Department of Ophthalmology, Justus-Liebig-University Giessen, Giessen, Germany.
Curr Gene Ther. 2010 Oct;10(5):389-403. doi: 10.2174/156652310793180689.
Inherited retinal diseases are non-lethal and have a wide level of genetic heterogeneity. Many of the genes involved have now been identified and their function elucidated, providing a major step towards the development of gene-based treatments. The most widely used vectors for ocular gene delivery are based on adeno-associated virus (AAV) because they mediate long-term transgene expression in a variety of retinal cell types and elicit minimal immune responses. Extensive preclinical evaluation of gene transfer strategies in small and large animal models is key to the development of successful gene-based therapies for the retina.
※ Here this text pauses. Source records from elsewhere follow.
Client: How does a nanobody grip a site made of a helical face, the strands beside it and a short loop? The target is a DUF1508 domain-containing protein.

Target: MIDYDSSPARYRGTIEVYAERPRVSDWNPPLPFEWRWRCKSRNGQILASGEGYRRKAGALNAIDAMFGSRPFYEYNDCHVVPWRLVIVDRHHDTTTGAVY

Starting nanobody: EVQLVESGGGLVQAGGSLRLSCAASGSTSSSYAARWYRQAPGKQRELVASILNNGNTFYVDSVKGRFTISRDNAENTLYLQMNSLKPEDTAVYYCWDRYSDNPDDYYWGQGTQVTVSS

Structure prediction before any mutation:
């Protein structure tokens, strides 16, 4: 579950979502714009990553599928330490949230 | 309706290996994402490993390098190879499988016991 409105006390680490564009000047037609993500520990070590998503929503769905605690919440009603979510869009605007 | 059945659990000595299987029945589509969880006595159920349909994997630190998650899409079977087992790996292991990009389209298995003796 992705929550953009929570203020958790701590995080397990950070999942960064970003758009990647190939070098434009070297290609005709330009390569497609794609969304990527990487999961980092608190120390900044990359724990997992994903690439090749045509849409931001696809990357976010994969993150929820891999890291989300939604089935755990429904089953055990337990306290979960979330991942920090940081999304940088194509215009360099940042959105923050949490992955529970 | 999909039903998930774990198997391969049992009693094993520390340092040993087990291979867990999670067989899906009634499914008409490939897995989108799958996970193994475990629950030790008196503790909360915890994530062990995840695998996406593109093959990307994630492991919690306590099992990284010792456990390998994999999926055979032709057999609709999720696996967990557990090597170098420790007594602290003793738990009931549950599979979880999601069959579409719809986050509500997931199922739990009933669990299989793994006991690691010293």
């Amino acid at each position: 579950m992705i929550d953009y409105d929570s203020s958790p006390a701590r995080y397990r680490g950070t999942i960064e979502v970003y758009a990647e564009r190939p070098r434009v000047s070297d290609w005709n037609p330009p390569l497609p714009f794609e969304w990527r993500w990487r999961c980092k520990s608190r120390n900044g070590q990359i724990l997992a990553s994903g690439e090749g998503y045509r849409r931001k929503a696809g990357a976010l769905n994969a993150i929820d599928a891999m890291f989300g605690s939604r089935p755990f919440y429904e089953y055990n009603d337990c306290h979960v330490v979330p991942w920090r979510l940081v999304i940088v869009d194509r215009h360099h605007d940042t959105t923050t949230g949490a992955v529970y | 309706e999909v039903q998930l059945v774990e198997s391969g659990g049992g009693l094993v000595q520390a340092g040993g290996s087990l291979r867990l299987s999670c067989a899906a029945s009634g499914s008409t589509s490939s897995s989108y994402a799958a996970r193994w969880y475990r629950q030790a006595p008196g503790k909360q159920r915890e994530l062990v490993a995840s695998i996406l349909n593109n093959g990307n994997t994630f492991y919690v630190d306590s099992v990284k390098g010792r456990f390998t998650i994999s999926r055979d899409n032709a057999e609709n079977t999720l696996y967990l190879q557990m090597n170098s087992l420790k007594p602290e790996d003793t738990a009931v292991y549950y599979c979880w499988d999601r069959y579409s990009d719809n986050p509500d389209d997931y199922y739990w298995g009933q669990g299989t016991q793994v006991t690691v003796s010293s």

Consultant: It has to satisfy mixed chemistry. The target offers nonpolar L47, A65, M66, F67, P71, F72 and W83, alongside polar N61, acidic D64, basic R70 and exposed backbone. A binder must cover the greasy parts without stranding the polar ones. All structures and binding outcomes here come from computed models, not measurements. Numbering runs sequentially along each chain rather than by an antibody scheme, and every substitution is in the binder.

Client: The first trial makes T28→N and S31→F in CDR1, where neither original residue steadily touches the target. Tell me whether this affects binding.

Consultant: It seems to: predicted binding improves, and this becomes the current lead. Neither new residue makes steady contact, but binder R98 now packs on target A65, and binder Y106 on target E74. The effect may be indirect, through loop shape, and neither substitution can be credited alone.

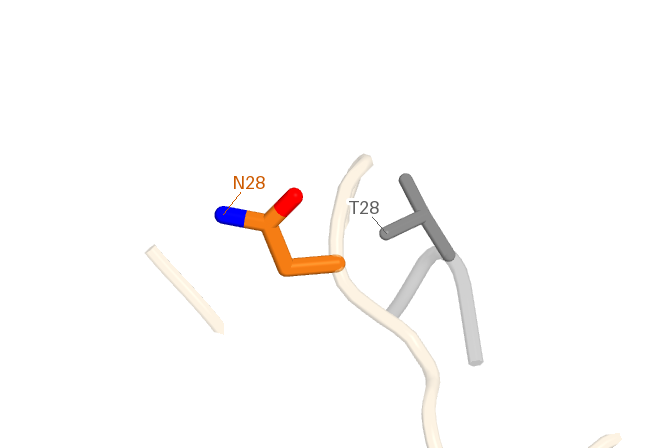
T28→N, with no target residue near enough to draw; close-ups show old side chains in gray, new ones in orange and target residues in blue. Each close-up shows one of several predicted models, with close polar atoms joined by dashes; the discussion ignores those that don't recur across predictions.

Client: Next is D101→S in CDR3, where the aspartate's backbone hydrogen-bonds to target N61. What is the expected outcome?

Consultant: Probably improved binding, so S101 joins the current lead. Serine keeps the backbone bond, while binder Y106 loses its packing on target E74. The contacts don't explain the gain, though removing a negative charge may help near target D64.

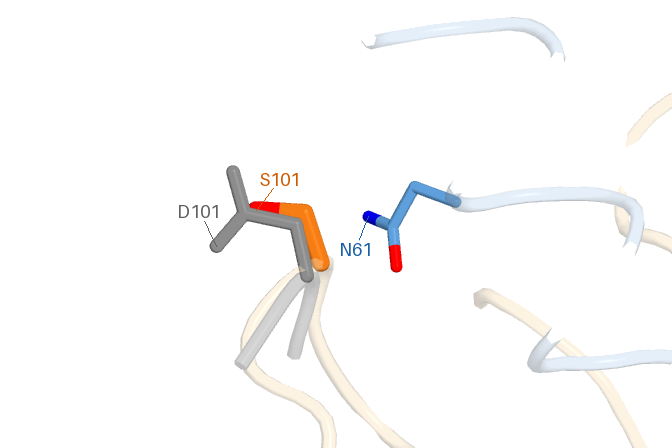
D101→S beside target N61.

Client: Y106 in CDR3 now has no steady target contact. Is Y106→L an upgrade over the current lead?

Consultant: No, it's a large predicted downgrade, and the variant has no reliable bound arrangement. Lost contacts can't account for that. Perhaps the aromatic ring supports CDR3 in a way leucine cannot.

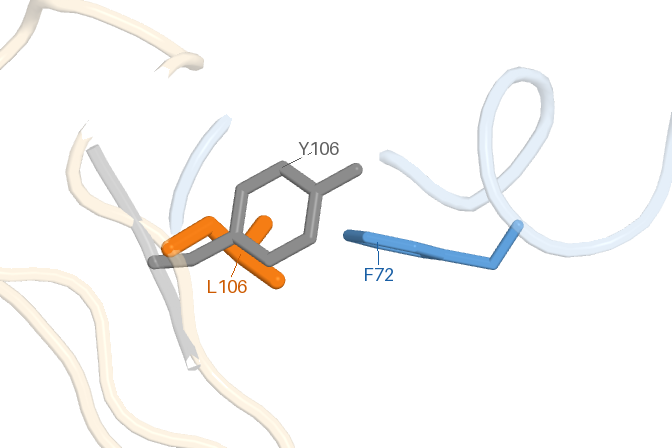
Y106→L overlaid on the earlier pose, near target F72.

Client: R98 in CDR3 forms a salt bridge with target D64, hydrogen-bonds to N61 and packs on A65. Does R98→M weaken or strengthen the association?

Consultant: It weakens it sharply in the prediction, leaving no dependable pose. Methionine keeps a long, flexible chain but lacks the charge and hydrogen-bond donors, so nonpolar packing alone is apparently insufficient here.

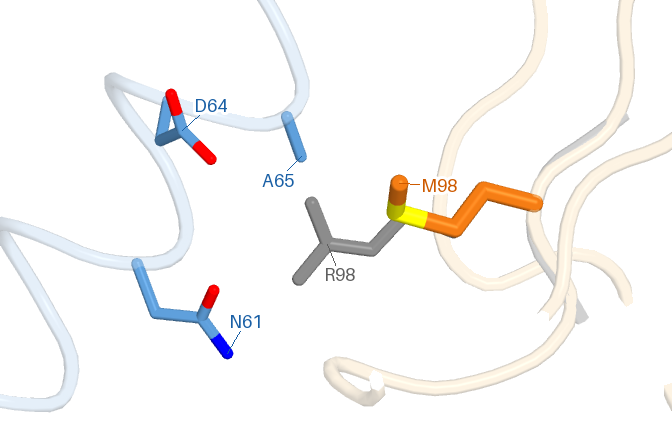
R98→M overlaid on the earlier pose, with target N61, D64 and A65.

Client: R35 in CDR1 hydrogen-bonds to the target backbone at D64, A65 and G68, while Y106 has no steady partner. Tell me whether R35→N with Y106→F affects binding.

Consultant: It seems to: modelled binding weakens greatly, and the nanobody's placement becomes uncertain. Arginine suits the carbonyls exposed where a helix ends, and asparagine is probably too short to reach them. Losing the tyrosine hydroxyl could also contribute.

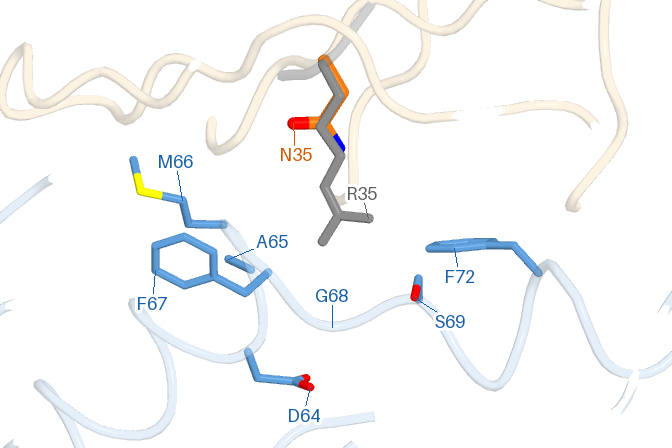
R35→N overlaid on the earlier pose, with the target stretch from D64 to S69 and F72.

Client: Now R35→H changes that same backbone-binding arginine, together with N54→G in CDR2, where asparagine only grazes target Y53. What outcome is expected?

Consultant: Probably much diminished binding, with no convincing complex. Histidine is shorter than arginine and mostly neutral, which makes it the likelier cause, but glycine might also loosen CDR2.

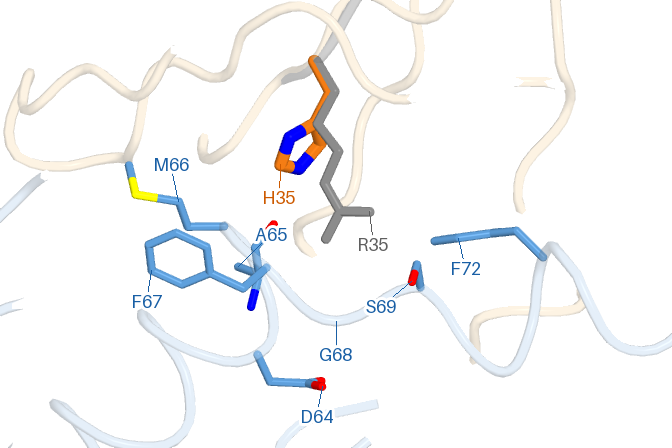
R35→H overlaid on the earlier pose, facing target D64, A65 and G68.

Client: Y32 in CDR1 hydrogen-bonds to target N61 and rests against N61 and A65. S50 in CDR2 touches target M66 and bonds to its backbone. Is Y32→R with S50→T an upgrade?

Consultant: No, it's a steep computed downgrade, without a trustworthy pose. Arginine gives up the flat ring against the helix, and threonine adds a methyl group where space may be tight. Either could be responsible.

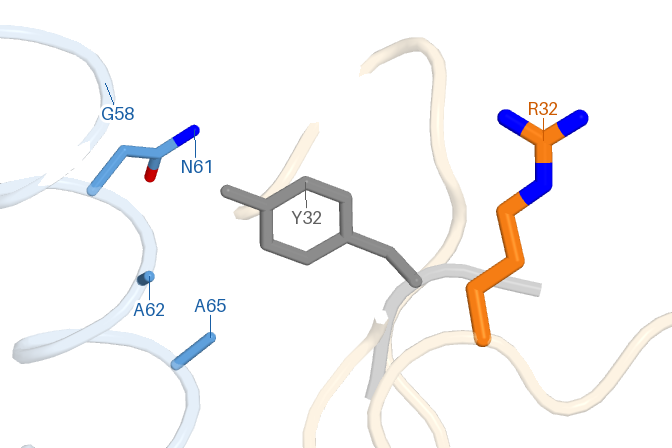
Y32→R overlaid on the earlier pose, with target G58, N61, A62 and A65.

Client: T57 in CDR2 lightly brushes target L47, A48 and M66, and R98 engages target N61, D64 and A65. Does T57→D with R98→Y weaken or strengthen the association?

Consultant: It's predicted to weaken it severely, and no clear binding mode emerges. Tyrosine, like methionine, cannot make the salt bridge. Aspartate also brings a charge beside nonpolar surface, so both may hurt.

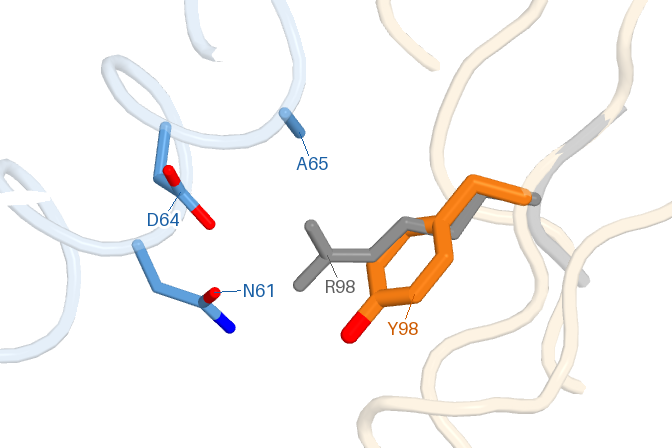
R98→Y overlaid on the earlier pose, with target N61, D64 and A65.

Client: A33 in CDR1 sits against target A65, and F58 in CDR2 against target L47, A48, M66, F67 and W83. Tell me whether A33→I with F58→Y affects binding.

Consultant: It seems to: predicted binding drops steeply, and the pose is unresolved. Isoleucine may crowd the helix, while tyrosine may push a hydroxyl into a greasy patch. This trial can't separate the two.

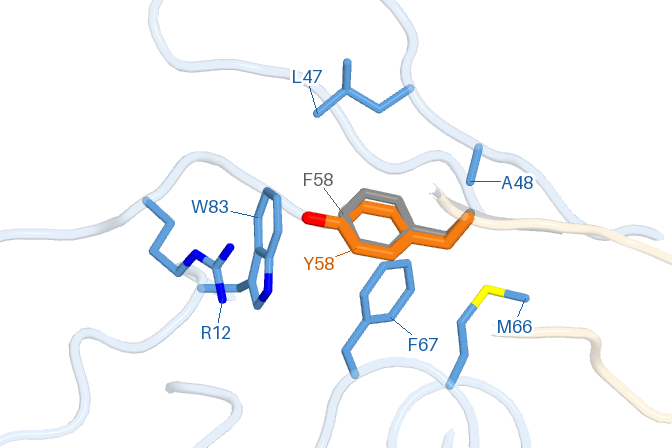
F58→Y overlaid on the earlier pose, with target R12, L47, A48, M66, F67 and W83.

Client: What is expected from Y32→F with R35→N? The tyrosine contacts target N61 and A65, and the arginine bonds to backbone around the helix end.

These preclinical studies have already allowed the field to reach the point where gene therapy to treat inherited blindness has been brought to clinical trial. In this manuscript, we focus on recombinant AAV-mediated specific gene therapy for recessive retinal degenerative diseases we describe the preclinical studies for the treatment of retinal degeneration caused by retinal pigmented epithelium (RPE) cells or photoreceptor defects and the immune response induced by retinal rAAV gene transfer.
遗传性视网膜疾病是非致命性的,具有广泛的遗传异质性。现在已经确定了许多涉及的基因,并阐明了它们的功能,这为开发基于基因的治疗方法迈出了重要的一步。最广泛用于眼部基因传递的载体基于腺相关病毒(AAV),因为它们在多种视网膜细胞类型中介导长期转基因表达,并引起最小的免疫反应。在小型和大型动物模型中对基因转移策略进行广泛的临床前评估是开发成功的视网膜基因治疗的关键。这些临床前研究已经使该领域达到了可以将治疗遗传性失明的基因治疗方法推向临床试验的阶段。在本文中,我们专注于重组 AAV 介导的特定基因治疗隐性视网膜退行性疾病,我们描述了治疗由视网膜色素上皮(RPE)细胞或光感受器缺陷引起的视网膜变性和视网膜 rAAV 基因转移引起的免疫反应的临床前研究。